Xeljanz is an entirely new type of RA drug--a Janus kinase inhibitor. It's approved for patients who can't tolerate treatment with the standard pill, methotrexate, or haven't fully responded to it. The drug comes with some heavy-duty warnings about infection risks, but so do its high-powered rivals. Besides the boxed warning on Xeljanz's label, FDA is requiring Pfizer to conduct a post-marketing study to gauge the drug's risks of heart disease, cancer and serious infections. The study will look at two different doses, the 5 mg dose FDA approved and the 10 mg dose it didn't.

Now that FDA has given its blessing, Xeljanz will enter a huge market; as Reuters points out, RA treatments account for about $20 billion in sales annually. But the Pfizer drug also has competition, in the form of widely used TNF-alpha inhibitors such as Remicade, from Johnson & Johnson ($JNJ), and Enbrel, which Pfizer has been co-marketing with Amgen ($AMGN) under a deal set to expire next year.

But the big question now is whether Xeljanz will take a bite out of the Big Kahuna of TNF-alpha drugs--Humira. The Abbott Laboratories ($ABT) therapy, soon to be spun off with the company's AbbVie pharma division, is fast becoming the best-selling drug in the world, with more than $8 billion in 2011 revenues. AbbVie is counting on it to continue growing. In fact, AbbVie's near-term success pretty much depends on it. And the company has invested heavily in developing new indications, including a recently approved use in ulcerative colitis.

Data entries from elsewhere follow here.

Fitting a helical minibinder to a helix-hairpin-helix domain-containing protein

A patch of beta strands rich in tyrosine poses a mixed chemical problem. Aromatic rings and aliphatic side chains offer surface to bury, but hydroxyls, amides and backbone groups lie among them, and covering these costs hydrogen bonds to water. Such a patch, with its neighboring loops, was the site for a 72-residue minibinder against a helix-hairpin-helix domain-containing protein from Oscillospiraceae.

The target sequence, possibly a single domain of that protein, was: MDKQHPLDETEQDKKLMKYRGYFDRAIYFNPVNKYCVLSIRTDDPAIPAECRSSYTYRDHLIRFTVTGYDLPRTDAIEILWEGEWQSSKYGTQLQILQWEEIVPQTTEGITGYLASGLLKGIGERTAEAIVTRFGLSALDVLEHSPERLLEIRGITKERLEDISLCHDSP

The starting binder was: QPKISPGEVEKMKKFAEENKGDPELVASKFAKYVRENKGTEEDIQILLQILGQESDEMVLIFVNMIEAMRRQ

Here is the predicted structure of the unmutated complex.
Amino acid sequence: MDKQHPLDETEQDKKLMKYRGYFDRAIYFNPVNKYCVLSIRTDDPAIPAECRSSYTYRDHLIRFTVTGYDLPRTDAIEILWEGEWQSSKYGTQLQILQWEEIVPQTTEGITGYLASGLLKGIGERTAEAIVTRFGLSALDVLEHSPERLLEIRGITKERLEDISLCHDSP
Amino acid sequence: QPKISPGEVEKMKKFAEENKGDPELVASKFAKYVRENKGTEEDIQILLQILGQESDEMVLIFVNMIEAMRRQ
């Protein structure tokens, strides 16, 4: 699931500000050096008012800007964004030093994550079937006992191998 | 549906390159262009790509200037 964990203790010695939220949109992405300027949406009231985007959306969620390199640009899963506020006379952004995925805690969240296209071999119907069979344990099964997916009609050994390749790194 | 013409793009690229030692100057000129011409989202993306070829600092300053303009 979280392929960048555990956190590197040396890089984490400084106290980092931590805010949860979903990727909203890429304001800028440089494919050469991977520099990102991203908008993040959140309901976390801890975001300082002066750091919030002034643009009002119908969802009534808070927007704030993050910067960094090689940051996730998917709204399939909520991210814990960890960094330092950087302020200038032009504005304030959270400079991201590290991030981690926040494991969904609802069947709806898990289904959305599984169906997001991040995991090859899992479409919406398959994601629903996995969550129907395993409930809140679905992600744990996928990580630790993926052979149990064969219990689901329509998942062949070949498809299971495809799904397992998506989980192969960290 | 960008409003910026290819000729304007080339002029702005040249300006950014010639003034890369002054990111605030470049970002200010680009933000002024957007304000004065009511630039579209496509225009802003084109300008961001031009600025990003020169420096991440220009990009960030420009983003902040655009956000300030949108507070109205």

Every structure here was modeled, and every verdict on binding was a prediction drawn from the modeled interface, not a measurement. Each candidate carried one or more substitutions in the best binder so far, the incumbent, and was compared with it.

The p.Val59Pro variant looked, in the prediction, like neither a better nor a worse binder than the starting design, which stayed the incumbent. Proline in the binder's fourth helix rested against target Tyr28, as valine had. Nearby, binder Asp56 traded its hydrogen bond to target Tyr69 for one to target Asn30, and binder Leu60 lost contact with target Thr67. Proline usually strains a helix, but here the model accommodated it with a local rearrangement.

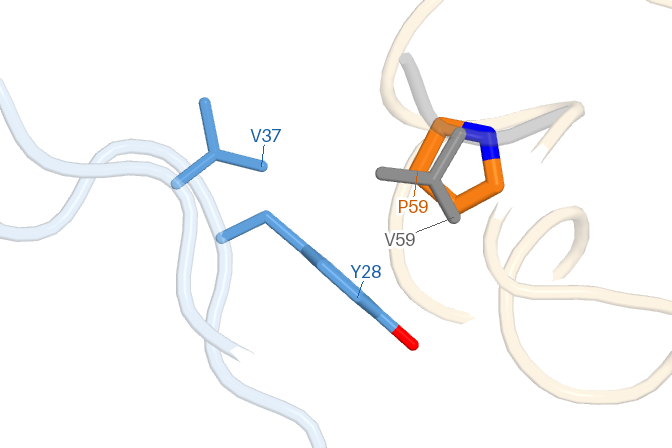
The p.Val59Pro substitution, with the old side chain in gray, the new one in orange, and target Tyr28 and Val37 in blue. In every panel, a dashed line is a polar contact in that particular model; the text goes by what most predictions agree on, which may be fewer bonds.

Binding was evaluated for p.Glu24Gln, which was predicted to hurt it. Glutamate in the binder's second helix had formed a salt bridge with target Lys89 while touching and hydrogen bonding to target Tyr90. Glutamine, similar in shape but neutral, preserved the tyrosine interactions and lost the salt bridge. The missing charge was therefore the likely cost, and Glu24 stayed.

But Humira is, of course, an injectable drug. And its price is roughly the same as Xeljanz, at around $2,000 per month. Pfizer is betting that Xeljanz will gain an edge from its convenient pill form as well as its novel mechanism of action. Some analysts agree. Sanford Bernstein's Tim Anderson doesn't see patients switching to Xeljanz from injectables if the latter are working, but new patients "might prefer an oral therapy versus one that requires needle-based delivery."

Bernstein has pegged Xeljanz's peak sales at $2.5 billion, Reuters says. But he also figures that sales could easily top that if Xeljanz wins approvals for other inflammatory diseases, such as psoriasis, Crohn's disease and ulcerative colitis, a la Humira.